Minecraft can be modified by replacing or adding Java class files to minecraft.jar in Java Edition. This method of making modifications is not supported by Mojang as it can break the game if the mod is outdated, defective, or in conflict with another mod. Some such modifications impressed Notch or Jeb sufficiently that they were added to the game and the authors were credited under Additional Programming. Some examples of mods being implemented into the main game include Hippoplatimus' Piston Mod and horses from Dr. Zhark's Mo' Creatures mod were added in Beta 1.7 and 1.6.1 respectively.
There are many programs designed for Minecraft. These include 3D map editors and viewers, game modifiers, various informational programs (such as crafting recipes), and server wrappers, and other specialty programs.
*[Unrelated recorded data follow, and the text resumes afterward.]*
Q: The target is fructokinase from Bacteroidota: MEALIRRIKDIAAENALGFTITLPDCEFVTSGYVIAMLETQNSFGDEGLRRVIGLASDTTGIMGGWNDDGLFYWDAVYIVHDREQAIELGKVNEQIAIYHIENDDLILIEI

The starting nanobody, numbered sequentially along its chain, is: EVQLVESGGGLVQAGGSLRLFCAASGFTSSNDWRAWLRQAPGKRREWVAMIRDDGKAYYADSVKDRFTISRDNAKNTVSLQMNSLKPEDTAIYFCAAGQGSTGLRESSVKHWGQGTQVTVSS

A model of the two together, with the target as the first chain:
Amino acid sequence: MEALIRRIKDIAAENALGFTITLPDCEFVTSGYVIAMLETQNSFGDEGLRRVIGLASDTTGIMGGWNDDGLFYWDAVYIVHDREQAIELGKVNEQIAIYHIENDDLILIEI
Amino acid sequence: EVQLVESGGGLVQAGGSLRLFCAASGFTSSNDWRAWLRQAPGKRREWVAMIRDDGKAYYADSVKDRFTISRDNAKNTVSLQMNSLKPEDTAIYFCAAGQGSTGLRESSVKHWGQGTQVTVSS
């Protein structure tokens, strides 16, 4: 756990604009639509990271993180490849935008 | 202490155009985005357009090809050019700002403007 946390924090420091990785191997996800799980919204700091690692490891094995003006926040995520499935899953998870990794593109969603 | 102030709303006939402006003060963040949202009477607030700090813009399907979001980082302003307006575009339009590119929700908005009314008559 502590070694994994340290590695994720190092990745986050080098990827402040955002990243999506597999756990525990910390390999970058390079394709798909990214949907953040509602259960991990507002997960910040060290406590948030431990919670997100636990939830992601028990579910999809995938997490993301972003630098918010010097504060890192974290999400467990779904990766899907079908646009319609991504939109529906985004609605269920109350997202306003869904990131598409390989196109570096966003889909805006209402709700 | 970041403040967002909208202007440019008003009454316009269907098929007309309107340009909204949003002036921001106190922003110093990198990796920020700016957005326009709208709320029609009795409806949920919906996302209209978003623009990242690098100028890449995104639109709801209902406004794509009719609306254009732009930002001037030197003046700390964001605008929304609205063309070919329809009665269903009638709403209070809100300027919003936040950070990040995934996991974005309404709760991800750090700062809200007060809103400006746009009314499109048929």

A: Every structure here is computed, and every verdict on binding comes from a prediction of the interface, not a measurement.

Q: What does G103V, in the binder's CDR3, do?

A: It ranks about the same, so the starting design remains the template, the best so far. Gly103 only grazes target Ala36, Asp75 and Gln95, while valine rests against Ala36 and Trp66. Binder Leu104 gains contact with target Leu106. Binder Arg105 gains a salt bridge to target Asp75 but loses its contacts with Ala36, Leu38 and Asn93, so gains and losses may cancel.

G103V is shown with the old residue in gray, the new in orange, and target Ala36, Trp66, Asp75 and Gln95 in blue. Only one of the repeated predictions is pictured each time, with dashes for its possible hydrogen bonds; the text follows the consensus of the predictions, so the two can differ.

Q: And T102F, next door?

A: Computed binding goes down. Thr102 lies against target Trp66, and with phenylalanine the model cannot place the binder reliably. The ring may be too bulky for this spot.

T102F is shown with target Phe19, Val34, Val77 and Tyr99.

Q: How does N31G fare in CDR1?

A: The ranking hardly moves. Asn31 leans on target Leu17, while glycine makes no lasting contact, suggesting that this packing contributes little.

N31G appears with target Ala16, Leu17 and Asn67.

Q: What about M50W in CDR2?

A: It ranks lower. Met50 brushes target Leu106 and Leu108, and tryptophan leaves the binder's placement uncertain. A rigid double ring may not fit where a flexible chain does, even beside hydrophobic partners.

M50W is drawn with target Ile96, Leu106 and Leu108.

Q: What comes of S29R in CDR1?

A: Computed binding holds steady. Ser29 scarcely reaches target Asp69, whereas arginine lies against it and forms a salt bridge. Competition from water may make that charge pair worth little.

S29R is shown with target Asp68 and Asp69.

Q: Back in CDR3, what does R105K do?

As with mods, these too are not supported by Mojang.
Minecraft: The Story of Mojang
Minecraft: The Story of Mojang is a 2012 documentary created by 2 Player Productions about the history and development of Mojang AB. It was directed by Paul Owens and produced by Paul Levering, Peter De Bourcier and Burnie Burns, with additional funding given through a Kickstarter campaign. The movie was announced on February 21, 2011, was streamed on Xbox Live on December 22, 2012, and publicly released on other platforms, including The Pirate Bay, the next day.
Minecraft: The Movie
Minecraft: The Movie is an upcoming live-action American-Swedish film based on the video game of the same name. It was originally being directed by Rob McElhenney and written by Jason Fuchs, but have now been replaced by Peter Sollett and Allison Schroeder. Originally planned to be released on May 24, 2019, it is now scheduled to be released on March 4, 2022.
Minecraft: The Island
Minecraft: The Crash
Minecraft: The Crash is a novel by Trinidadian author Tracey Baptiste. It was published by Del Rey Books on July 10, 2018.
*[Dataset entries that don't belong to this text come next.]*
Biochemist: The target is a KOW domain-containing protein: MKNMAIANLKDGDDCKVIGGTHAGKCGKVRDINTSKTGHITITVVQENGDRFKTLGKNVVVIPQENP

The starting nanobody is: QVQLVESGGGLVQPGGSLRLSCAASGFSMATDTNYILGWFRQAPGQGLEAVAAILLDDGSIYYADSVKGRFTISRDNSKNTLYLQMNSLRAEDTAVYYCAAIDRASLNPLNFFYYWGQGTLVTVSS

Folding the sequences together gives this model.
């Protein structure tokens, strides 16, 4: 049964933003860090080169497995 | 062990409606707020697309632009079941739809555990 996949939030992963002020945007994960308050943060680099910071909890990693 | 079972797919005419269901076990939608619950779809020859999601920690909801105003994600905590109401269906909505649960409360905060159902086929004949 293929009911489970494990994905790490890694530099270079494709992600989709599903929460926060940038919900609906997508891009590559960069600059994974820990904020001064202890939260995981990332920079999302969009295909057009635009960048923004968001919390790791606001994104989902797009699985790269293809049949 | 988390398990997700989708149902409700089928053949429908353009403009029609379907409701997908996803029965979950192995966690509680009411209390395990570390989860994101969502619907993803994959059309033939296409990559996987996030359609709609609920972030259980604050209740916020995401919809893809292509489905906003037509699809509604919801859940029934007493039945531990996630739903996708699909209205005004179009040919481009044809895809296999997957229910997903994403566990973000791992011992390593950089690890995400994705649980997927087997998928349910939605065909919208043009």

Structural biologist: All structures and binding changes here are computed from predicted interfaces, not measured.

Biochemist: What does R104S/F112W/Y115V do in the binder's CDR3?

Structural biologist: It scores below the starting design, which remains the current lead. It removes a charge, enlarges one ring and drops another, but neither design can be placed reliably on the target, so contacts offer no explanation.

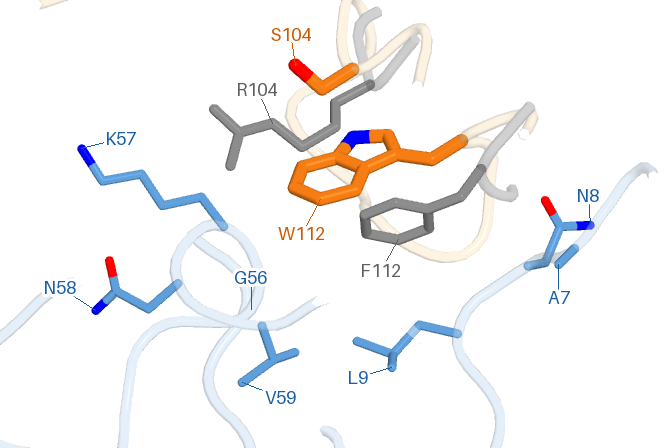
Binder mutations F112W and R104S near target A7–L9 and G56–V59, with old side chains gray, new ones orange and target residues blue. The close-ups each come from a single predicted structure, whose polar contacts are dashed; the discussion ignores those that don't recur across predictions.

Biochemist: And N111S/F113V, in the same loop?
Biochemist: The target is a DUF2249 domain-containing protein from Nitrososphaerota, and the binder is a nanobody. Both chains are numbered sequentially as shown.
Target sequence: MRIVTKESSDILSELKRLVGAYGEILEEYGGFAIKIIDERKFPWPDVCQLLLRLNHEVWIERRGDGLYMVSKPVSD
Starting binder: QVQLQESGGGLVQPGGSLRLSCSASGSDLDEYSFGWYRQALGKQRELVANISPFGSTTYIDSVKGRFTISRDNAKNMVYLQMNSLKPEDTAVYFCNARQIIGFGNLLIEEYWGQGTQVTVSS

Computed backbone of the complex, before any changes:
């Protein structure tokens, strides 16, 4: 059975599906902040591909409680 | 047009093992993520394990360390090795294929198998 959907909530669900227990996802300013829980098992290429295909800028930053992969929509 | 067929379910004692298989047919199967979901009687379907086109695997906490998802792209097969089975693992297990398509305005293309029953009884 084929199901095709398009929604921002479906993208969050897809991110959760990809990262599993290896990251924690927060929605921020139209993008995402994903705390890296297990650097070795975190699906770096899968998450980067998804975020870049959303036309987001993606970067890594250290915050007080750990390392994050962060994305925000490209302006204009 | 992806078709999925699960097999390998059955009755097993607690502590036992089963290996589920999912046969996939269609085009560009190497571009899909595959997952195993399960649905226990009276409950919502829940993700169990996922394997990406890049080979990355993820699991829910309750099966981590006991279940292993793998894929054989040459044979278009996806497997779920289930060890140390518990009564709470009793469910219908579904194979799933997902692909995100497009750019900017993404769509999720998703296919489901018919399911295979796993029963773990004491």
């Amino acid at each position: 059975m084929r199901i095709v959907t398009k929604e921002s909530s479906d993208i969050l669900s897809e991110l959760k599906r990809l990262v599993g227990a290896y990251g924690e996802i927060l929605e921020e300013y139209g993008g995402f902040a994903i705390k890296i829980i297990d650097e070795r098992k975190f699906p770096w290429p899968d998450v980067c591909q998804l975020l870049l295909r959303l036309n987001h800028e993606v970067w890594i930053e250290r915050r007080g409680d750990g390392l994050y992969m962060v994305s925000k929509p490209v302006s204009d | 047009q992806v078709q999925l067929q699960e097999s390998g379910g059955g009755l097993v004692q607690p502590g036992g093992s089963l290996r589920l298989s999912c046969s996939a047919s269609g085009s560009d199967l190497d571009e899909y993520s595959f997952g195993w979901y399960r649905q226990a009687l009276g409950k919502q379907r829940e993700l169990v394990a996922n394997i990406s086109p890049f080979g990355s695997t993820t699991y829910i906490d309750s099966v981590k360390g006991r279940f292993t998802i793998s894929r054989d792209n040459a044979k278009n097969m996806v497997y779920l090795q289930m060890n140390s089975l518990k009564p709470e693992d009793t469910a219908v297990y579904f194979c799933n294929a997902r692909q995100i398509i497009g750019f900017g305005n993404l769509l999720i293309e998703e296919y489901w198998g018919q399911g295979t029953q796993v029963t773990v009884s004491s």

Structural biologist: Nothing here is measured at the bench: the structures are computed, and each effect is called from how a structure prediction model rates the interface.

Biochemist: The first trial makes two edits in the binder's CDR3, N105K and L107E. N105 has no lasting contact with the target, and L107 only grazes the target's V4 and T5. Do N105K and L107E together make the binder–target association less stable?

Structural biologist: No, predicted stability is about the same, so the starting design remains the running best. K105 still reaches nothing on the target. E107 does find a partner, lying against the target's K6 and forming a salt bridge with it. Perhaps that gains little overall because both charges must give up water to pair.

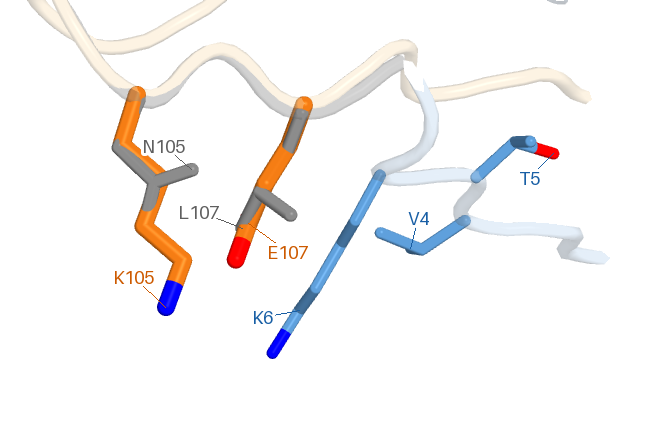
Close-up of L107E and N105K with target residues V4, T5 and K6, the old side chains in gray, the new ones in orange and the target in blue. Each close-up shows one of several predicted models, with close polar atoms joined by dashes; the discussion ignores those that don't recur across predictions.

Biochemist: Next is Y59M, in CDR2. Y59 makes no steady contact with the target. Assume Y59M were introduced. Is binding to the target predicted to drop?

Minecraft: The Lost Journals
Minecraft: The Lost Journals is a novel by American author Mur Lafferty. It was published by Del Rey Books on July 9, 2019.
Minecraft: The End
Minecraft: The End is a novel by American author Catherynne M. Valente. It was published by Del Rey Books on December 3, 2019.
Minecraft: The Voyage
Minecraft: The Voyage is an upcoming novel by American author Jason Fry. It is scheduled to be published by Del Rey Books on May 5, 2020.
The Minecraft Mini-Series is an action/adventure animated web series based on Mojang AB's Minecraft. The series is produced by Mojang AB and Microsoft Studios in collaboration with Atomic Cartoons and Mattel Creations, with Christopher Keenan serving as executive producer, and premiered on October 26, 2017 on the Mattel Action YouTube channel, with the final episode being released on May 10, 2018.
Dark Horse Comics series
Minecraft is a graphic novel series based on the video game of the same name, published by Dark Horse Comics in partnership with Mojang AB.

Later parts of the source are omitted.